作者:八月薇妮 标签: 爽文 甜文 古代言情

  白蕙跟金钗儿面面相觑,急忙把东厂抄检,齐王前来等等迅速说了一遍,又说太素不多时就回来了。

  “没、没事了吗?是真的?”听完这番话,大小姐呆呆怔怔,仿佛灵魂出窍,人在梦中。

  金钗儿也忍不住问:“大姐姐,这到底是怎么了?如果有什么事你可不能只憋在心里。”

  白蕙也连连点头:“到底出了何事?”

  钗儿这句话却惹得白晓泪洒当场,她有些悲愤地,终于忍不住道:“那王家……我是不会再回去了!”

  白蕙瞪大眼睛:“怎么了?难道……大姐夫又犯浑了?”

  “不是犯浑,是丧心病狂了,”白晓咬了咬牙,道:“先前听说东厂要来抄检侯府,他就疯了似的,说必定会牵连到王家,指着我骂了一通,又说太素……当日是如何仗势欺人蛮横打他的,他气哼哼的,最后说什么一不做二不休,索性先去东厂出首检举太素,他们王家、也能不受牵连……”

  白晓咬牙说着,泪流不停:“我吓坏了,拦着求他不要落井下石,反而给他打了一顿……我本来想一死了之,又不放心家里,心想既然要抄家,那我就回来,大家一块儿同死也罢了……没想到……竟这样!”她说到这里便捂着脸痛哭起来。

  白蕙听完已经怒火中烧:“这是个什么混账东西!果然个小人,丧尽天良,狼心狗肺!看等大哥回来后不把他打死!”

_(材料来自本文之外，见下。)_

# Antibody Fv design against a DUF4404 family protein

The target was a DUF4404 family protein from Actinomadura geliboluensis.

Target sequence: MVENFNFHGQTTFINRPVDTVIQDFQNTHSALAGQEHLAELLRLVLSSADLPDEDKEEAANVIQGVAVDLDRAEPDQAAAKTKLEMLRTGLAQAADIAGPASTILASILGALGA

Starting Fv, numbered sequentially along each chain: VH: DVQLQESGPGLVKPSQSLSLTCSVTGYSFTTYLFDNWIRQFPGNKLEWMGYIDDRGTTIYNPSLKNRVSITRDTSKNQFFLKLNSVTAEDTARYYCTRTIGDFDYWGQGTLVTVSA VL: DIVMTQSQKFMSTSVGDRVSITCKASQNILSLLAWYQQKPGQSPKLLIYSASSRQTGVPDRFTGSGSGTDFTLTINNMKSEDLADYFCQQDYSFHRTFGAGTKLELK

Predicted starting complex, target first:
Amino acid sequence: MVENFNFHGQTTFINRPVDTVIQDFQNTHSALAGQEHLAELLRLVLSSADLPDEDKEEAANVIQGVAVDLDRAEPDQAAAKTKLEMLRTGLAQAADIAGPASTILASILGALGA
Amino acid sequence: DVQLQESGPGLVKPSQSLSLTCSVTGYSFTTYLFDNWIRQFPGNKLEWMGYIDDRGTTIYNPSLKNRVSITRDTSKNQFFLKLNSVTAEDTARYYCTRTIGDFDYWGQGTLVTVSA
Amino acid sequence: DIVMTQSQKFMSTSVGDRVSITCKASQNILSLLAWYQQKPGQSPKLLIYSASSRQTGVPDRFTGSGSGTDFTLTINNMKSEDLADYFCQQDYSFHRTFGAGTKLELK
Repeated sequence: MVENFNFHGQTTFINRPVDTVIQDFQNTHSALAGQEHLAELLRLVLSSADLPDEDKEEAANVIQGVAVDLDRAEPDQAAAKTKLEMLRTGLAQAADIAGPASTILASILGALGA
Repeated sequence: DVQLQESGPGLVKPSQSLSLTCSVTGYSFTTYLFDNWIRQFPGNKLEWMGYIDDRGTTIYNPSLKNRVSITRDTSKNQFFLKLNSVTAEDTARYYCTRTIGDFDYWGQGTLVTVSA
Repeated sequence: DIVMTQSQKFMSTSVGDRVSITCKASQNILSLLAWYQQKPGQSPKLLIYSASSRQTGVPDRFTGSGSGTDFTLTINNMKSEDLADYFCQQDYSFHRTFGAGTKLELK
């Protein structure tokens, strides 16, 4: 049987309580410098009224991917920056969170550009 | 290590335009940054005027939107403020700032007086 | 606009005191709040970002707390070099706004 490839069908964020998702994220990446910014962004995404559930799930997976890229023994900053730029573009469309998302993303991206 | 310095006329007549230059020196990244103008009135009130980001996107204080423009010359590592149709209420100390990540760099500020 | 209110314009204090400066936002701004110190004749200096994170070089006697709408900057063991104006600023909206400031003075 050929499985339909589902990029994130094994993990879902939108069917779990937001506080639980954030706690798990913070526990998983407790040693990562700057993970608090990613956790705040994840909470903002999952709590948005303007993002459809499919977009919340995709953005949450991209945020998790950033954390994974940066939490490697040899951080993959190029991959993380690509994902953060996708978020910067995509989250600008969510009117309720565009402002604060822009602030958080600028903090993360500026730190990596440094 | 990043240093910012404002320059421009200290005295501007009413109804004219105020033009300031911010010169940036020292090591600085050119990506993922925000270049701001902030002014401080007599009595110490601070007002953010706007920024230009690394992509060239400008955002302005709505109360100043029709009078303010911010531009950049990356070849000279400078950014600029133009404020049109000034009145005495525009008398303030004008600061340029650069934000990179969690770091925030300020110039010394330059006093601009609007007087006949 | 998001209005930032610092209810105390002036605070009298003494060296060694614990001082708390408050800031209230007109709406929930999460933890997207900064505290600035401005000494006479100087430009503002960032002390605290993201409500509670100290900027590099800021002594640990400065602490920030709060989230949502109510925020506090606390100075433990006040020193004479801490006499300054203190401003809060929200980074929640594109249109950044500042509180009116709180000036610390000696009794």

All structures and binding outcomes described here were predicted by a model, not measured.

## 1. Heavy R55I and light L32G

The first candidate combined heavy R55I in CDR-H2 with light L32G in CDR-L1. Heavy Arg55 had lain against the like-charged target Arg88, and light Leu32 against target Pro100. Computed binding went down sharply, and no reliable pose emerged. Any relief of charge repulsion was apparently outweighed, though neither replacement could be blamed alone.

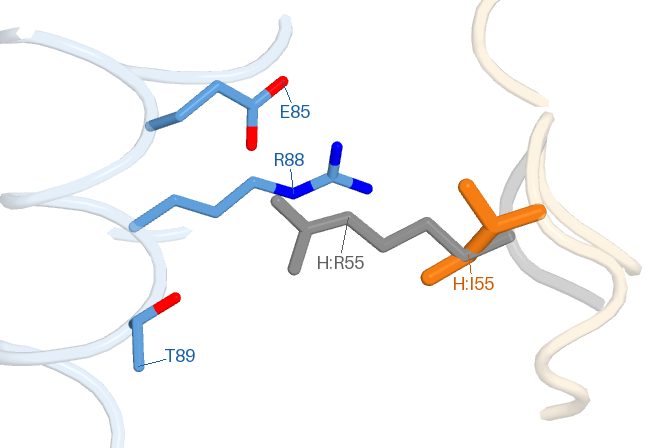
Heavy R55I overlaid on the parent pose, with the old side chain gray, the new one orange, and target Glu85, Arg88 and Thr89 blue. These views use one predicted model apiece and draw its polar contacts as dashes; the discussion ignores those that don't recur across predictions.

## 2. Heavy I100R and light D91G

  白晓哽咽道:“不必理会他,我出门之时他们家里已经发了狠话,说是我一旦走了就要写休书给我,我也实在心死,这样倒好,我是绝不会再回去了。”

  在白蕙义愤填膺的时候,金钗儿早把白晓脸上的伤,以及身上各处都悄悄飞快地看了一遍,又给她诊了脉,除了左手臂大概折了外,其他的侥幸并无大碍,但皮肉之苦却也不免。

  当下忙劝道:“大姐姐别哭了,身上的伤要紧,既然回来了就好好在家里休养,王家的事情,等白大哥回来后让他替你料理。”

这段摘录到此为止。